§ Task goal: Go line by line through the data below and count those that hold "against". Return only the number.

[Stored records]
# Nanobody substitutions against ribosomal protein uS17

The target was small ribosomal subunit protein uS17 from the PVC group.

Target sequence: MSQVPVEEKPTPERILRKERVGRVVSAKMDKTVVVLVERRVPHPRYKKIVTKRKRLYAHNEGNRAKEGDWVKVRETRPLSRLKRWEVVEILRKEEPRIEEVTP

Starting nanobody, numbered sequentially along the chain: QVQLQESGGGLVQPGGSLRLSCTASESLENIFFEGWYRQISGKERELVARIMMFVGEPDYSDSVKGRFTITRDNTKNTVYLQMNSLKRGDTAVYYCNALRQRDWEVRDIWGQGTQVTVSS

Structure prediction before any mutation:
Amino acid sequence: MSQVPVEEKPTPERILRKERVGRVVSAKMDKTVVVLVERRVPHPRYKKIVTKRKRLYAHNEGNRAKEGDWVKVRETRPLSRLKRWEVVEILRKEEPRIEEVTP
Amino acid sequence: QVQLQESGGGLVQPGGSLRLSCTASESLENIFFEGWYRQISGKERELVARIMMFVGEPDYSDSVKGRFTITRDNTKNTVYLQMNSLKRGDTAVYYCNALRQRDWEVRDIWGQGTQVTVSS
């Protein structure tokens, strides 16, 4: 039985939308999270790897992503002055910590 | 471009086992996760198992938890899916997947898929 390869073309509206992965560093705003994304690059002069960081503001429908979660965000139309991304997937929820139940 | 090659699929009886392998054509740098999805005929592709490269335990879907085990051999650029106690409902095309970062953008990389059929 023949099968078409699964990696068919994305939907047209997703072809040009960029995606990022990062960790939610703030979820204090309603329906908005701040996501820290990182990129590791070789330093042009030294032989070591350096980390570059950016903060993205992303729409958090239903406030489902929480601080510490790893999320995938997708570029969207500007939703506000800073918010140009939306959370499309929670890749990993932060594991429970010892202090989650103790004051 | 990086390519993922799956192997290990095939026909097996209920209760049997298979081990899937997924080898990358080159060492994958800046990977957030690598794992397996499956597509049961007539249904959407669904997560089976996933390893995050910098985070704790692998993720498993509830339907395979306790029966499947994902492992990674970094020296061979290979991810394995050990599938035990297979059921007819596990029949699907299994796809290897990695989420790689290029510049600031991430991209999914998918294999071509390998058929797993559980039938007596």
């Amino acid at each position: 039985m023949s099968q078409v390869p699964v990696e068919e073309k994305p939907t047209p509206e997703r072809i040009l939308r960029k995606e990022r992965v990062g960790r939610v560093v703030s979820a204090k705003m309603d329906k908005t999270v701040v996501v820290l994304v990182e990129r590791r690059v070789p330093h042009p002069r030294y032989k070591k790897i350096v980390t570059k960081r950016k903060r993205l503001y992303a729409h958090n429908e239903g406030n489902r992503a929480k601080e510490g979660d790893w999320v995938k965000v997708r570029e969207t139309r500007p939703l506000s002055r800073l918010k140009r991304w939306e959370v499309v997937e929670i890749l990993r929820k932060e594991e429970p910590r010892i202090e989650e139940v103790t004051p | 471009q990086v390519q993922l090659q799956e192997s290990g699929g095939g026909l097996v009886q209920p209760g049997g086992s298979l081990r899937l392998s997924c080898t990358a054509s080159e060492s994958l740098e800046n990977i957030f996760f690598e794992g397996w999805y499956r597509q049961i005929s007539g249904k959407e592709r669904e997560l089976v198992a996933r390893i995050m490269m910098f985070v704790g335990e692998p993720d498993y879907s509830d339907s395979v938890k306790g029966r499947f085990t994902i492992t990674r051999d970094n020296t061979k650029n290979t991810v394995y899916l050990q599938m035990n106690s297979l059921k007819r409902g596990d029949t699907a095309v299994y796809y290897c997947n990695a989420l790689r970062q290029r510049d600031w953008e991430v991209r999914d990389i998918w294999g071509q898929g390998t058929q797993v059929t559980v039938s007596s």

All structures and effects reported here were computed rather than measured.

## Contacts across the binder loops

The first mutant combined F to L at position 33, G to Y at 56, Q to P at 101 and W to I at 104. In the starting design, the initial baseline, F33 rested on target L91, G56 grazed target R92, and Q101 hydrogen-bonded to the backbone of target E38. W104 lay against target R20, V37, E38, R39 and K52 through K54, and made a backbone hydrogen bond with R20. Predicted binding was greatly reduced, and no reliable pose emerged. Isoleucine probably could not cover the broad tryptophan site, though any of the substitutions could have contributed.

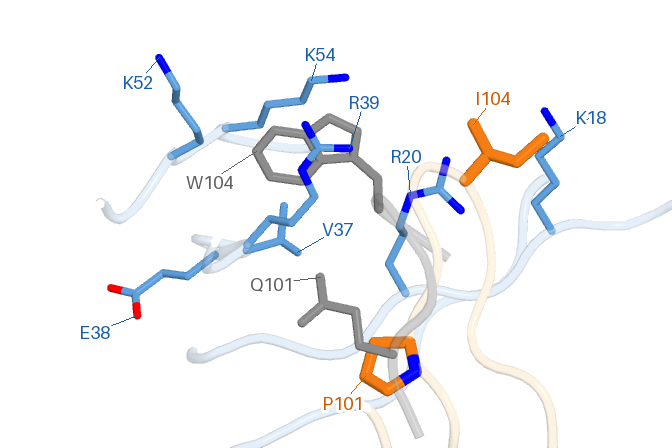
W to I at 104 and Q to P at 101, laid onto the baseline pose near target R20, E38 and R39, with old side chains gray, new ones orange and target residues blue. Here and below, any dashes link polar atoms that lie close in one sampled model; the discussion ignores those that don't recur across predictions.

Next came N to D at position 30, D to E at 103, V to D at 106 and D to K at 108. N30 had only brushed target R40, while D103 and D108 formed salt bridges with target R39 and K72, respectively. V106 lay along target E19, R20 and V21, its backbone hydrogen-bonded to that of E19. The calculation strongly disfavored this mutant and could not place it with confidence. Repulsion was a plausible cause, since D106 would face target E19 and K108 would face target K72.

§ Task result: 2